當然徐磊做這種事情的時候耳朵一直豎着,樹林外有什麼風吹草動絕對逃不過他的耳朵。
等烏鱧烤熟,早已經餓得前胸貼後背的徐磊根本顧不上滾燙,直接用爪子抱着猛啃起來。雖然啥作料也沒有,但是他依然吃的津津有味。
到底是野生的烏鱧,這魚味吃起來很鮮香。沒一會兒,大半個烏鱧就吃進肚子。
徐磊舒服的打了一個飽嗝,伸出爪子刨了一大堆土將火堆蓋住,然後找了個樹蔭下閉着眼睛休息。
等身體完全恢復過來,徐磊不由自主的邁開四肢朝家裡邊跑去。烏鴉尚知反哺,更何況是生他養他近二十年的父母。徐磊雖然已經不再爲人,但是依然難以割捨掉這份感情。他曾經幻想着有一天自己有本事了買一間大房子,讓父母過幸福的生活,可是一切都成了泡影,恐怕再也沒有機會實現了。

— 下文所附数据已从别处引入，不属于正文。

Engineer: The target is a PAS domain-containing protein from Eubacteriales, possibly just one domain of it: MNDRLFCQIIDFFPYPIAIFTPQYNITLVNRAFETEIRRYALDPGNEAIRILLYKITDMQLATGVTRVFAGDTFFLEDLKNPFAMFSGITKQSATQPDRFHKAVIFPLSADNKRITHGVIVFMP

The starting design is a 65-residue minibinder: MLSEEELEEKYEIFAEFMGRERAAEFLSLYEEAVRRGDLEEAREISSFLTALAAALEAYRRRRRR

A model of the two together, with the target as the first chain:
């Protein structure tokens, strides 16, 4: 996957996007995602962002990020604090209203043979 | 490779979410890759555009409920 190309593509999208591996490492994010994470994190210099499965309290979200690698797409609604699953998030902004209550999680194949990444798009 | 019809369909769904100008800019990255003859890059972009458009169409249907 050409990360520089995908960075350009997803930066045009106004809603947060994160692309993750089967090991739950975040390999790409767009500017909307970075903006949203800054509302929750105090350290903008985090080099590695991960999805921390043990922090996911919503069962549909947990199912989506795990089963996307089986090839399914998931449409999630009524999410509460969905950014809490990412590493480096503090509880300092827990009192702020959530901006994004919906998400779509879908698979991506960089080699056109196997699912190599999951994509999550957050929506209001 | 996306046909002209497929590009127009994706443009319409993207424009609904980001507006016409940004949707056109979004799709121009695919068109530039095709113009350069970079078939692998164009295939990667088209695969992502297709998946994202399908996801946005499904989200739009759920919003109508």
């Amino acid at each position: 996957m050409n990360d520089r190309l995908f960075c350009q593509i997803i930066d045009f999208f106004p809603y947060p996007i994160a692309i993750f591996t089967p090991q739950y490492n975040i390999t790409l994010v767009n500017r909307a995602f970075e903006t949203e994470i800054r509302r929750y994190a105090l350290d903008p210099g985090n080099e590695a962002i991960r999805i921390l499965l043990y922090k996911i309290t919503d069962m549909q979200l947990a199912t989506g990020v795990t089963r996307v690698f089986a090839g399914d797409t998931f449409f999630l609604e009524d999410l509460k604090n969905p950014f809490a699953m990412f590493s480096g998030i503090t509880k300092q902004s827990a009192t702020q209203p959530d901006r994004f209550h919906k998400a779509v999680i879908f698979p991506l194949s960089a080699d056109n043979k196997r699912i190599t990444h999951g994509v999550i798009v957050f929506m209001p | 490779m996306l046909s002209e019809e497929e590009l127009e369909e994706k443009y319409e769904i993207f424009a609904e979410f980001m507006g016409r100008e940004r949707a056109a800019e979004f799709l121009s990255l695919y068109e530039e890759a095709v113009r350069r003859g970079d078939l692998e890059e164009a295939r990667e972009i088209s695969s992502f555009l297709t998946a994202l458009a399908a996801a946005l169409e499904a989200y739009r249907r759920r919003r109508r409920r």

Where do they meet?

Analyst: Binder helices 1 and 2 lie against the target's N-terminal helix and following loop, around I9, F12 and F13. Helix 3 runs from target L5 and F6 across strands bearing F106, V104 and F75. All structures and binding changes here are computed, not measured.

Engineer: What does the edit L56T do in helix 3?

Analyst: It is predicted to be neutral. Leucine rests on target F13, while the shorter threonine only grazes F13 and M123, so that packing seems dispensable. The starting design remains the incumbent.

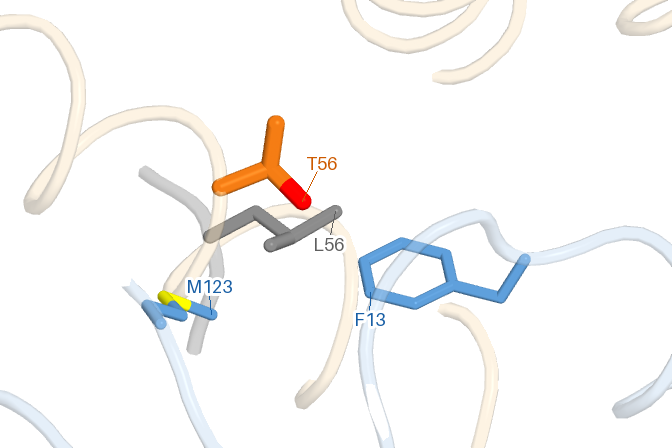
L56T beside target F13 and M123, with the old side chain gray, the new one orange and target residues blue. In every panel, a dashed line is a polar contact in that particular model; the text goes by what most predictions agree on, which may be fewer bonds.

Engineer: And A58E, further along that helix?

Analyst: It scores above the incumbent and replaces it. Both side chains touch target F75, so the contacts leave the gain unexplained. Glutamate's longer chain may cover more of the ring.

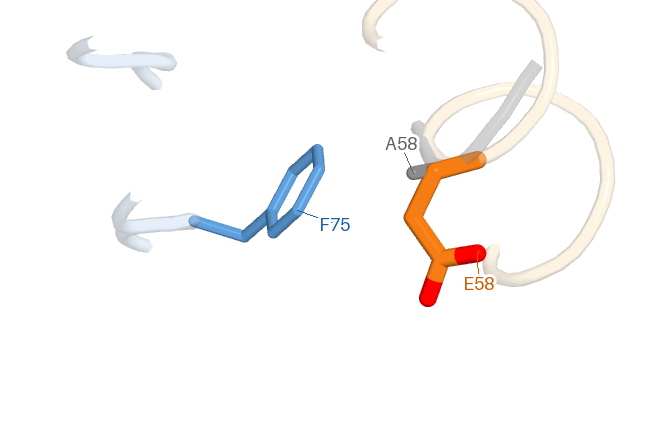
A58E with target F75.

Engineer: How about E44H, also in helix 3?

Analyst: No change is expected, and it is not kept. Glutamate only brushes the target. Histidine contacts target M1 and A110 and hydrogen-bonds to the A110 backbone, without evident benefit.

想到這裡,徐磊回家的念頭更加強烈,忍不住加快腳步,不到十分鐘的時間,徐磊已經跑了回來。就在他準備轉身進院子時突然又停下來,市政局那輛麪包車就在不遠處停着,看樣子他們仍然沒有打消捕捉自己的心思,竟然上門圍追堵截。想到這裡,徐磊頓時怒火沖天,準備給這羣人一個教訓看看。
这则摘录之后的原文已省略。